> _Data to examine_
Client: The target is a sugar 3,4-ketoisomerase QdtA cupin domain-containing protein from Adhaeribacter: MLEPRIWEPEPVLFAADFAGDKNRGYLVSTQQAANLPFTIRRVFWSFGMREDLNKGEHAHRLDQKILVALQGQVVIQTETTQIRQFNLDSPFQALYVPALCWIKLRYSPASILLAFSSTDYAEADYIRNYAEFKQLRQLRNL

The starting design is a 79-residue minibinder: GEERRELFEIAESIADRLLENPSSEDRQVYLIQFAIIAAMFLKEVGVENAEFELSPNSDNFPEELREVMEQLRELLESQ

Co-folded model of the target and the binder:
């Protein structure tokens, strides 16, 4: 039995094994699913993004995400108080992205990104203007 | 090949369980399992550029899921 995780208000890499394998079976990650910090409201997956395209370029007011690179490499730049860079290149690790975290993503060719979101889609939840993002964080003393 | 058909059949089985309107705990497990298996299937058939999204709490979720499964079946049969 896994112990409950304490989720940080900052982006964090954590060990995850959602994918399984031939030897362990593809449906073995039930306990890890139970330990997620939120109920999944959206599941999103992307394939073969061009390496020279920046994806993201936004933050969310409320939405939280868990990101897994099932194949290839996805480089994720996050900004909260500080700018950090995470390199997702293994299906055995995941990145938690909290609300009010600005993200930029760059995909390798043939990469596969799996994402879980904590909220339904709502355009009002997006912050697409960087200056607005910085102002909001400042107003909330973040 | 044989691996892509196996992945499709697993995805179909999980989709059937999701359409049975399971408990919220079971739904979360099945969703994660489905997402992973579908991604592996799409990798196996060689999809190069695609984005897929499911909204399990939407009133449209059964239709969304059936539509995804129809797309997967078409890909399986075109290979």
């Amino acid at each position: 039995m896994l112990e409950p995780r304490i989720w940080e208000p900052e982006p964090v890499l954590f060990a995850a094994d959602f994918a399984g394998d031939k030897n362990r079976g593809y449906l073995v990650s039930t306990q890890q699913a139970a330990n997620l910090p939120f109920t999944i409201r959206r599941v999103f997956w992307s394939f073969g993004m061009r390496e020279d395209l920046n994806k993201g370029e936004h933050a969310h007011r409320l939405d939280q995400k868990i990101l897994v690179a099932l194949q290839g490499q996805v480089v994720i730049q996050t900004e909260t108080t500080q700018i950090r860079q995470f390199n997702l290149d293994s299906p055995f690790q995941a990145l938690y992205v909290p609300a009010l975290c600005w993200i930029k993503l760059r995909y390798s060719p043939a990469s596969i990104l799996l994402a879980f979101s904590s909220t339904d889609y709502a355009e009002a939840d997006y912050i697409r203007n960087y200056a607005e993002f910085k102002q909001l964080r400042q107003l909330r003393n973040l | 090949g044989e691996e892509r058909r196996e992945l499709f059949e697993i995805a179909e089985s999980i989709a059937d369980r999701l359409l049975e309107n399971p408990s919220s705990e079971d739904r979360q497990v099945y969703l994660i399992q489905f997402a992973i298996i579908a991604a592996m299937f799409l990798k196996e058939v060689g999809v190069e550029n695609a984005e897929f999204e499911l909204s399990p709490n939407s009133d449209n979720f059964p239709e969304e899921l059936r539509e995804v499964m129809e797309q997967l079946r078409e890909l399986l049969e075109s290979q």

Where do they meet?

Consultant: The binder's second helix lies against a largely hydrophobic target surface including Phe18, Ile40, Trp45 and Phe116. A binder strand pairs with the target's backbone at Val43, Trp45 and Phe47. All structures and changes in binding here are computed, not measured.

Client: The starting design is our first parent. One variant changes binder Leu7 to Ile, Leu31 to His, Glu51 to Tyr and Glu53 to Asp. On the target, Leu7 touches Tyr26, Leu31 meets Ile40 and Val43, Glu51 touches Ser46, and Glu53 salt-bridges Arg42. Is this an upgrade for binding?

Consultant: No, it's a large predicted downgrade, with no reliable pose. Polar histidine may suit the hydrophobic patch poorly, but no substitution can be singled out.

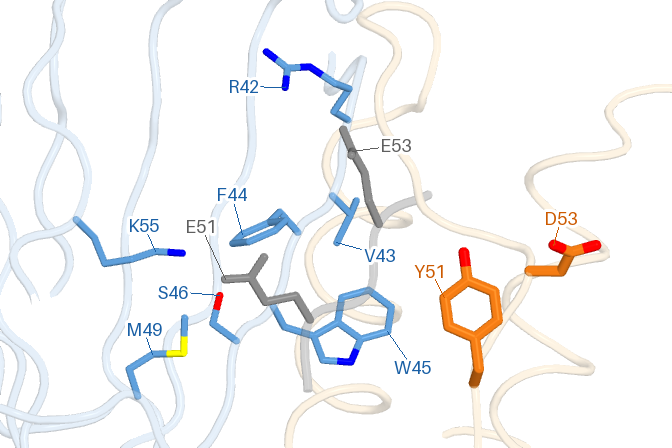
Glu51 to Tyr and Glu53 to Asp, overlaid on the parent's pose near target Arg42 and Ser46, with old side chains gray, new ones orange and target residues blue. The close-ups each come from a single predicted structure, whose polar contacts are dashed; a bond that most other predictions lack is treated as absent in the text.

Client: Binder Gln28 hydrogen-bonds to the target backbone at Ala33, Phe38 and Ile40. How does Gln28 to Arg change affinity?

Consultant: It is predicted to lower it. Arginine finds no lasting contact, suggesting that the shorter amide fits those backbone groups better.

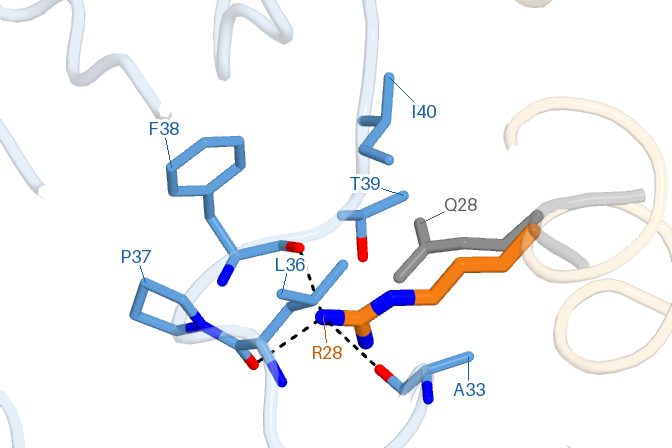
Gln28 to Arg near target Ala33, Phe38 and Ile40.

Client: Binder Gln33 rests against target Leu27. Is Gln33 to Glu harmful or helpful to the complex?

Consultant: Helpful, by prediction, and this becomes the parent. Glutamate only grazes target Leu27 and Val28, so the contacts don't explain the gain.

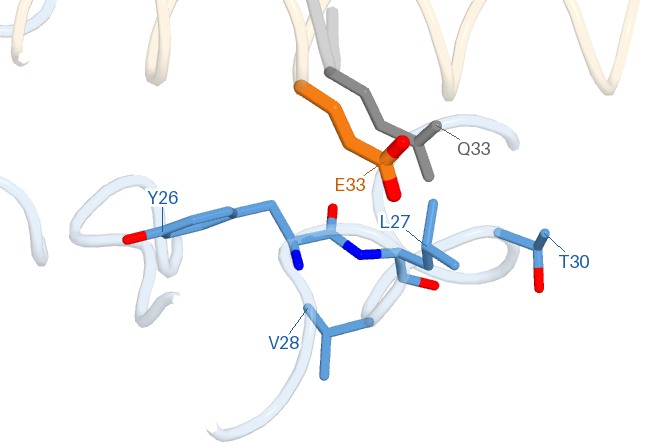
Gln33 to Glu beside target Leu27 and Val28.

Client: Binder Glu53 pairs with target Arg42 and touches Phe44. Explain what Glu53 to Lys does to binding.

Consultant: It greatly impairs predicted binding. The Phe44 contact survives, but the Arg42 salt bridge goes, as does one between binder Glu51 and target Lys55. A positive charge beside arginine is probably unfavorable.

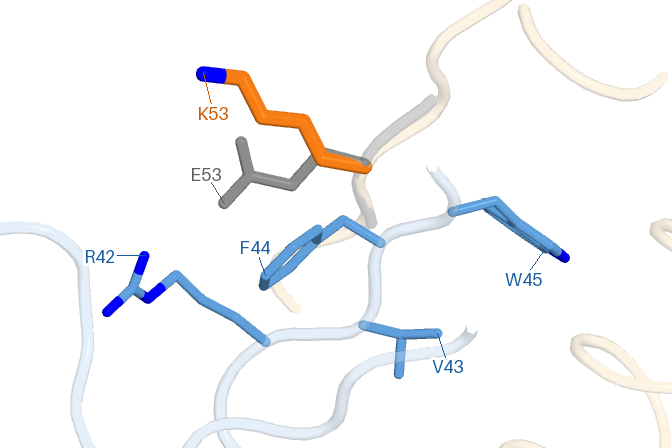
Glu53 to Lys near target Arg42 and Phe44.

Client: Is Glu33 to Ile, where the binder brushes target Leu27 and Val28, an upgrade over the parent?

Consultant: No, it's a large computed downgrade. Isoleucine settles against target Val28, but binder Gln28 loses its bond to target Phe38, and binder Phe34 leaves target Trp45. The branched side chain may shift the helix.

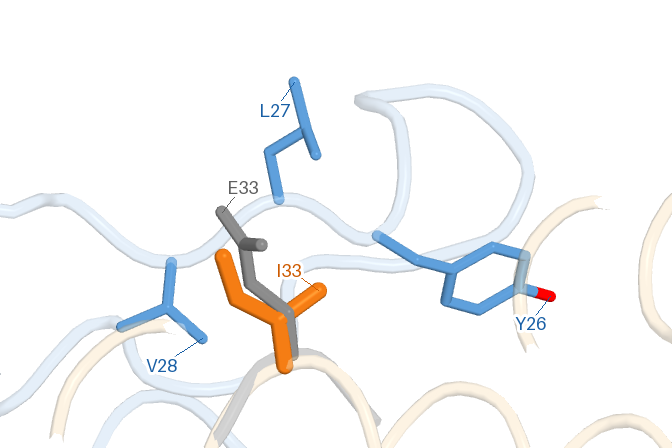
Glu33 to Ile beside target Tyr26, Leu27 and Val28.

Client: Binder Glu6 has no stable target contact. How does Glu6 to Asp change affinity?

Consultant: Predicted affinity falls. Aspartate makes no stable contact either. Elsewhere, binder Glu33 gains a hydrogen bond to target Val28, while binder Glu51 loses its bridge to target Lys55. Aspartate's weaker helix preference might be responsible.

> _What this task involves_
Check each line of the listing above. Copy it if it holds the string "starting".

> _Expected answer_
The starting design is a 79-residue minibinder: GEERRELFEIAESIADRLLENPSSEDRQVYLIQFAIIAAMFLKEVGVENAEFELSPNSDNFPEELREVMEQLRELLESQ
Client: The starting design is our first parent. One variant changes binder Leu7 to Ile, Leu31 to His, Glu51 to Tyr and Glu53 to Asp. On the target, Leu7 touches Tyr26, Leu31 meets Ile40 and Val43, Glu51 touches Ser46, and Glu53 salt-bridges Arg42. Is this an upgrade for binding?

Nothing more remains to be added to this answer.